This note was originally published
at 8am on August 09, 2013 for Hedgeye subscribers.
“Success is stumbling from failure with no loss of enthusiasm.”
Four years ago, Keith, myself and Todd Jordan, our Managing Director of our Gaming, Lodging & Leisure team, embarked on a journey in which many people predicted we had little chance of succeeding at. With the support of our colleagues at Hedgeye, we entered the process to purchase the Phoenix Coyotes, a bankrupt NHL franchise. Our proposal to purchase the team was seemingly received well (as you might imagine Keith played the lead role in that meeting!) and enabled us to become the key contender to own the team.

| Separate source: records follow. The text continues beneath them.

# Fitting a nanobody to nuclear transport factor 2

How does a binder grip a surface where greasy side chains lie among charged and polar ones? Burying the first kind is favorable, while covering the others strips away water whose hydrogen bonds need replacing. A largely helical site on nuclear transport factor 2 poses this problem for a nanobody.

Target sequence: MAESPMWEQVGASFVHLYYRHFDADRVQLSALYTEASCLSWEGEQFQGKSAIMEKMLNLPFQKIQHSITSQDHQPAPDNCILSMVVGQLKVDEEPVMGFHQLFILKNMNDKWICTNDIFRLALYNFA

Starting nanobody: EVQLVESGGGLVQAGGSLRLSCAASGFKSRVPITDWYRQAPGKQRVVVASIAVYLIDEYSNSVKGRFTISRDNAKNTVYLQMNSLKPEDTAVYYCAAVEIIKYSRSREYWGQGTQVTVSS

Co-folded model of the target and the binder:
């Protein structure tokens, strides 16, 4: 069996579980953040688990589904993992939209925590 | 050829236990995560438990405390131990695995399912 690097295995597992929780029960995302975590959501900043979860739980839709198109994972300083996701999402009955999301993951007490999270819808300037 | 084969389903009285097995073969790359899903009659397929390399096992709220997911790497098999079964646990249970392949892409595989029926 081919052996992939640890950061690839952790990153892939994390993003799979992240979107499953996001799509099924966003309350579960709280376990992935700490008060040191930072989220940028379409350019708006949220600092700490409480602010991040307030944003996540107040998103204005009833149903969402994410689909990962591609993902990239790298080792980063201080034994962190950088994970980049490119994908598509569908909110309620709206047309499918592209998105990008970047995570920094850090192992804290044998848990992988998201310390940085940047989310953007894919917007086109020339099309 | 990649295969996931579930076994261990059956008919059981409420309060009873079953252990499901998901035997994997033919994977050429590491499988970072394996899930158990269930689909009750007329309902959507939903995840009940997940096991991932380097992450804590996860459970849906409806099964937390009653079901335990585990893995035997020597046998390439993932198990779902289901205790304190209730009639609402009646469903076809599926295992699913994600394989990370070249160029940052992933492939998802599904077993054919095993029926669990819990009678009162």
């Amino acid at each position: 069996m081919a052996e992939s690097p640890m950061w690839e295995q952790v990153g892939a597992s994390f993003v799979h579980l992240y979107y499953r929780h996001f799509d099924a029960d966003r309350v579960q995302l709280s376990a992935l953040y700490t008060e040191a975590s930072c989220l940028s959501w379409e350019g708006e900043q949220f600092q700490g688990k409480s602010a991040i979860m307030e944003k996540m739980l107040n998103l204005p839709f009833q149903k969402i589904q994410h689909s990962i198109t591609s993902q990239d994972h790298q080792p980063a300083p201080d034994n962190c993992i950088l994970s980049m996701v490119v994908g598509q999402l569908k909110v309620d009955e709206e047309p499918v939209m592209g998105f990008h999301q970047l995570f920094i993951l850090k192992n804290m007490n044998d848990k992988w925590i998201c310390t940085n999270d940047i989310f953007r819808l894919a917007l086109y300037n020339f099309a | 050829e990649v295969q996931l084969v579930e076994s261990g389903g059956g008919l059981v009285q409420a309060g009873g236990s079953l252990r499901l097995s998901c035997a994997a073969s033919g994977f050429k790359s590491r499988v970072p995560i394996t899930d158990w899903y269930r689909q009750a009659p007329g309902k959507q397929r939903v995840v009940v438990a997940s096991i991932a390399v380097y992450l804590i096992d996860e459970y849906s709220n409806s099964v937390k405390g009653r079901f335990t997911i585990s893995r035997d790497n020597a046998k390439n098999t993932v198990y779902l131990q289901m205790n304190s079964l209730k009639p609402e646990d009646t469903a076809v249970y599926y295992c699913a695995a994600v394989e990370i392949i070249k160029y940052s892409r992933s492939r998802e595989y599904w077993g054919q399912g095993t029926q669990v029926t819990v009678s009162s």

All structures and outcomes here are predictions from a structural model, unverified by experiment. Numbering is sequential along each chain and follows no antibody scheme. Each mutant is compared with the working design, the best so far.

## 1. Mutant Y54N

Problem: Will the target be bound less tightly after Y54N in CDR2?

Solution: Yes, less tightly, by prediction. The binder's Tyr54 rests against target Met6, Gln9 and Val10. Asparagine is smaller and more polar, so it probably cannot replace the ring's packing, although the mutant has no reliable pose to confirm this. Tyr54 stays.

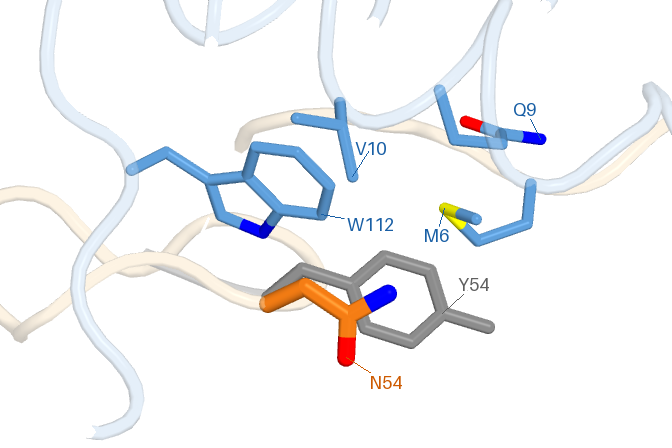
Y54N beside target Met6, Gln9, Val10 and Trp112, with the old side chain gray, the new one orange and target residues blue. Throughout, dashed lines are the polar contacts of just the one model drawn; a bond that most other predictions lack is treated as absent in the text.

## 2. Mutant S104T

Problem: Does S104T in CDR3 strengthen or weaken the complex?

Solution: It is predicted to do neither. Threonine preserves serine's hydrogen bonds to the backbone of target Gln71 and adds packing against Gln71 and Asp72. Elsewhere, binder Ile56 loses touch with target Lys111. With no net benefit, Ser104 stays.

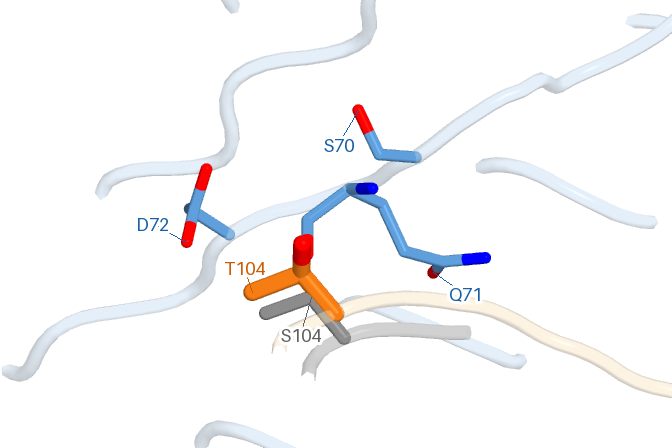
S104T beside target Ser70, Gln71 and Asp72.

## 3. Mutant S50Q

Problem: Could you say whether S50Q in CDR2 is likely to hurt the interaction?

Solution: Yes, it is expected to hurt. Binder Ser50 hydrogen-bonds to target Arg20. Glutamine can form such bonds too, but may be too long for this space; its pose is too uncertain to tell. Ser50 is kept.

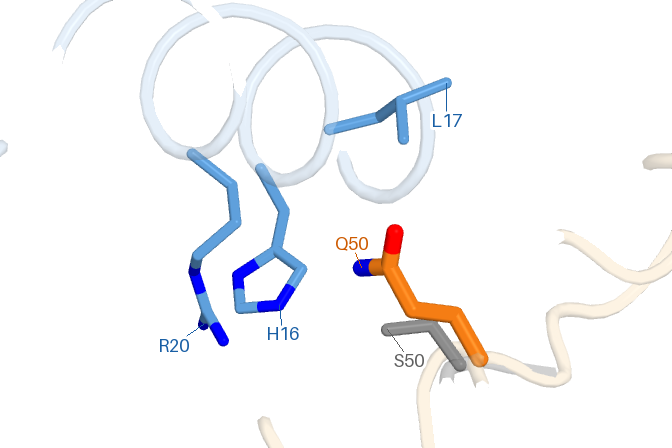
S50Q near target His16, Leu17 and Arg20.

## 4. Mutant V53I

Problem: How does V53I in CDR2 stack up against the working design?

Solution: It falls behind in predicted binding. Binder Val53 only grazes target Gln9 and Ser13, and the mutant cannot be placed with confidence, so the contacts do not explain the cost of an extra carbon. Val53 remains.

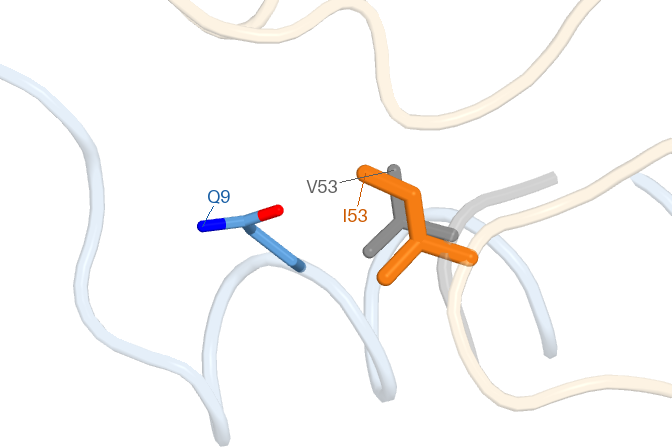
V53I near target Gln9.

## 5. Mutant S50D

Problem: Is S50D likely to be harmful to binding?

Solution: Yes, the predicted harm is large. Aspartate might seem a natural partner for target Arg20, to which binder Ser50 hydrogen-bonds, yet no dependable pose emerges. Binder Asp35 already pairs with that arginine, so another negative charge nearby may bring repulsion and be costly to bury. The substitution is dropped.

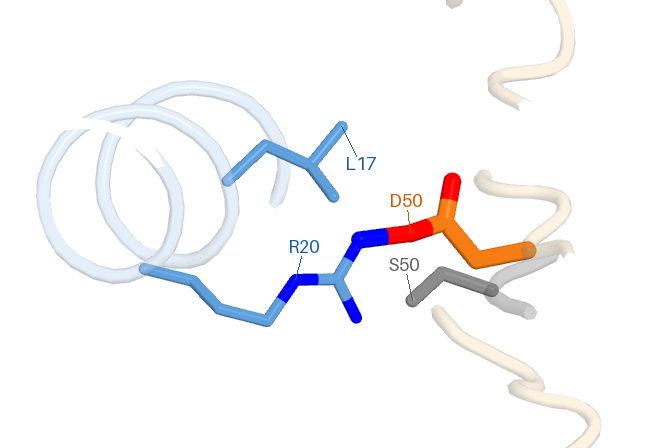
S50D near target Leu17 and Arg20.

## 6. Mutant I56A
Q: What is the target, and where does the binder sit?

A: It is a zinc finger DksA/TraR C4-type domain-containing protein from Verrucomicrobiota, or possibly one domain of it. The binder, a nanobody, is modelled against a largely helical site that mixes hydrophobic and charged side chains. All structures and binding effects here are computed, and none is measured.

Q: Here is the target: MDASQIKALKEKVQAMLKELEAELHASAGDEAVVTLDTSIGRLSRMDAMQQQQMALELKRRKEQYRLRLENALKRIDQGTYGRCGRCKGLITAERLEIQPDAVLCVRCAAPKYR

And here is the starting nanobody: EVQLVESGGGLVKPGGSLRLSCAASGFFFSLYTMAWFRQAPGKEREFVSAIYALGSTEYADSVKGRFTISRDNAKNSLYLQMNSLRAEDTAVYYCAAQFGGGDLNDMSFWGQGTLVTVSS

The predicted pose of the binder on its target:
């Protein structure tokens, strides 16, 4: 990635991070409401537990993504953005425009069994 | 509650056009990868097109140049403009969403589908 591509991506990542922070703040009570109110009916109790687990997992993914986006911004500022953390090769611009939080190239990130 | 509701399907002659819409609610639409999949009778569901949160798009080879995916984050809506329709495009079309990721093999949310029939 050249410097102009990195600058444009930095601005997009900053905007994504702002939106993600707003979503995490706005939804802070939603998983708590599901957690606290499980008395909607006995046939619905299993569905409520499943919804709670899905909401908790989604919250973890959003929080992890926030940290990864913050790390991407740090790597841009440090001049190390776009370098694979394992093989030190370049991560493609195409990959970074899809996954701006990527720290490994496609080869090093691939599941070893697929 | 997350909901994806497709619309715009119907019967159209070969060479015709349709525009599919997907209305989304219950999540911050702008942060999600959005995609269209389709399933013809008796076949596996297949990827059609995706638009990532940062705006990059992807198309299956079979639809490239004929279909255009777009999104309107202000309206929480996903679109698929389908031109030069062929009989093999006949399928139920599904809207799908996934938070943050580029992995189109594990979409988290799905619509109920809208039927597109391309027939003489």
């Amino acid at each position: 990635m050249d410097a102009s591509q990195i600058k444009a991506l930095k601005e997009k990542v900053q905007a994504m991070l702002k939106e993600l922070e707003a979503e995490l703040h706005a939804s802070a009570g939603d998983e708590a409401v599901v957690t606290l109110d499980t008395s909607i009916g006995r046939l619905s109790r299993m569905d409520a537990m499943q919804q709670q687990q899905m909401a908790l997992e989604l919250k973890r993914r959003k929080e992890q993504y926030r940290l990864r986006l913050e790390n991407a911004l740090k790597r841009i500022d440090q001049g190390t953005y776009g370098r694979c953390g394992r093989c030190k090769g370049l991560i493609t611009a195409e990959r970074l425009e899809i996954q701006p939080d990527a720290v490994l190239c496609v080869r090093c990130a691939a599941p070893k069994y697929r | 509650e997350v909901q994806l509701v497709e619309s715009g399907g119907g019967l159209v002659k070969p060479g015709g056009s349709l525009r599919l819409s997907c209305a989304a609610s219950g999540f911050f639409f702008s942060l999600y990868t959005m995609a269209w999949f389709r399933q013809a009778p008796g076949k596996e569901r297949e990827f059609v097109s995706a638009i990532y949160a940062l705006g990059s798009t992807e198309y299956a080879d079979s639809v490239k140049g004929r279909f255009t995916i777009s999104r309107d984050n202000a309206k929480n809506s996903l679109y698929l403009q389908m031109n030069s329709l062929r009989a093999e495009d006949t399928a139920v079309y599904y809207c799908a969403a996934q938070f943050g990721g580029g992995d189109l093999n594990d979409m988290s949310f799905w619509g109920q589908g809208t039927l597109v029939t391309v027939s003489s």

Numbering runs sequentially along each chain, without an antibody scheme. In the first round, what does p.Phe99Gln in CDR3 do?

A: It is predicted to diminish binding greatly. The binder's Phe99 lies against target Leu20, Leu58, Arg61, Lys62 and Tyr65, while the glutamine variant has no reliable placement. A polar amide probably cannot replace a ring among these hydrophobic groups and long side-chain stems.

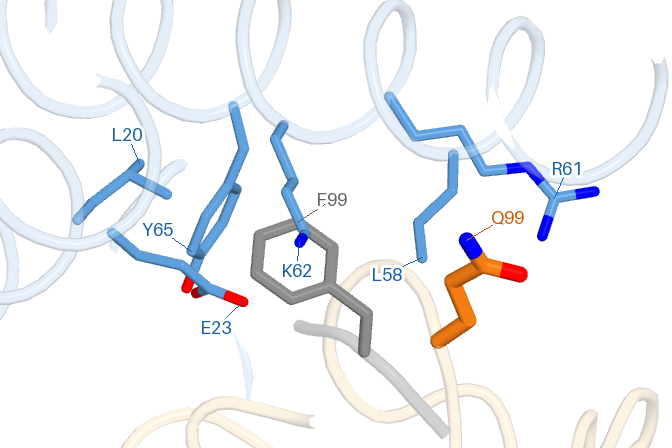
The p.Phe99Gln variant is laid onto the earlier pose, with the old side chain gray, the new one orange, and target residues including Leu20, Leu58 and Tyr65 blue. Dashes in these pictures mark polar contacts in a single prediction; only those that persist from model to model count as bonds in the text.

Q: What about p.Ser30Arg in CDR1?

Our analysis of the situation in Phoenix was vintage Hedgeye. We started with a macro perspective that it was likely the ideal time to buy a distressed asset in the Phoenix region as housing was literally in free fall. Our view was that housing would ultimately revert to the mean, and thus home prices would see a strong recovery, which would then drive discretionary spending on things like sporting tickets. In the Chart of the Day, we show the improvement in home prices in Phoenix since that period.
We then took a hard look at the financials of the team (hat tip to our colleague Anna Massion for some good work here), we found a business that was bloated on the cost side with some easy pro-forma cost reductions. On the revenue side, we developed a plan for steady revenue growth with the unique idea of playing five games in another market (think the Buffalo Bills playing in Toronto). Even though we came to agreement with the NHL on the parameters of a purchase via a letter of intent, the deal ultimately fell through as we were unable to agree to terms on an arena lease.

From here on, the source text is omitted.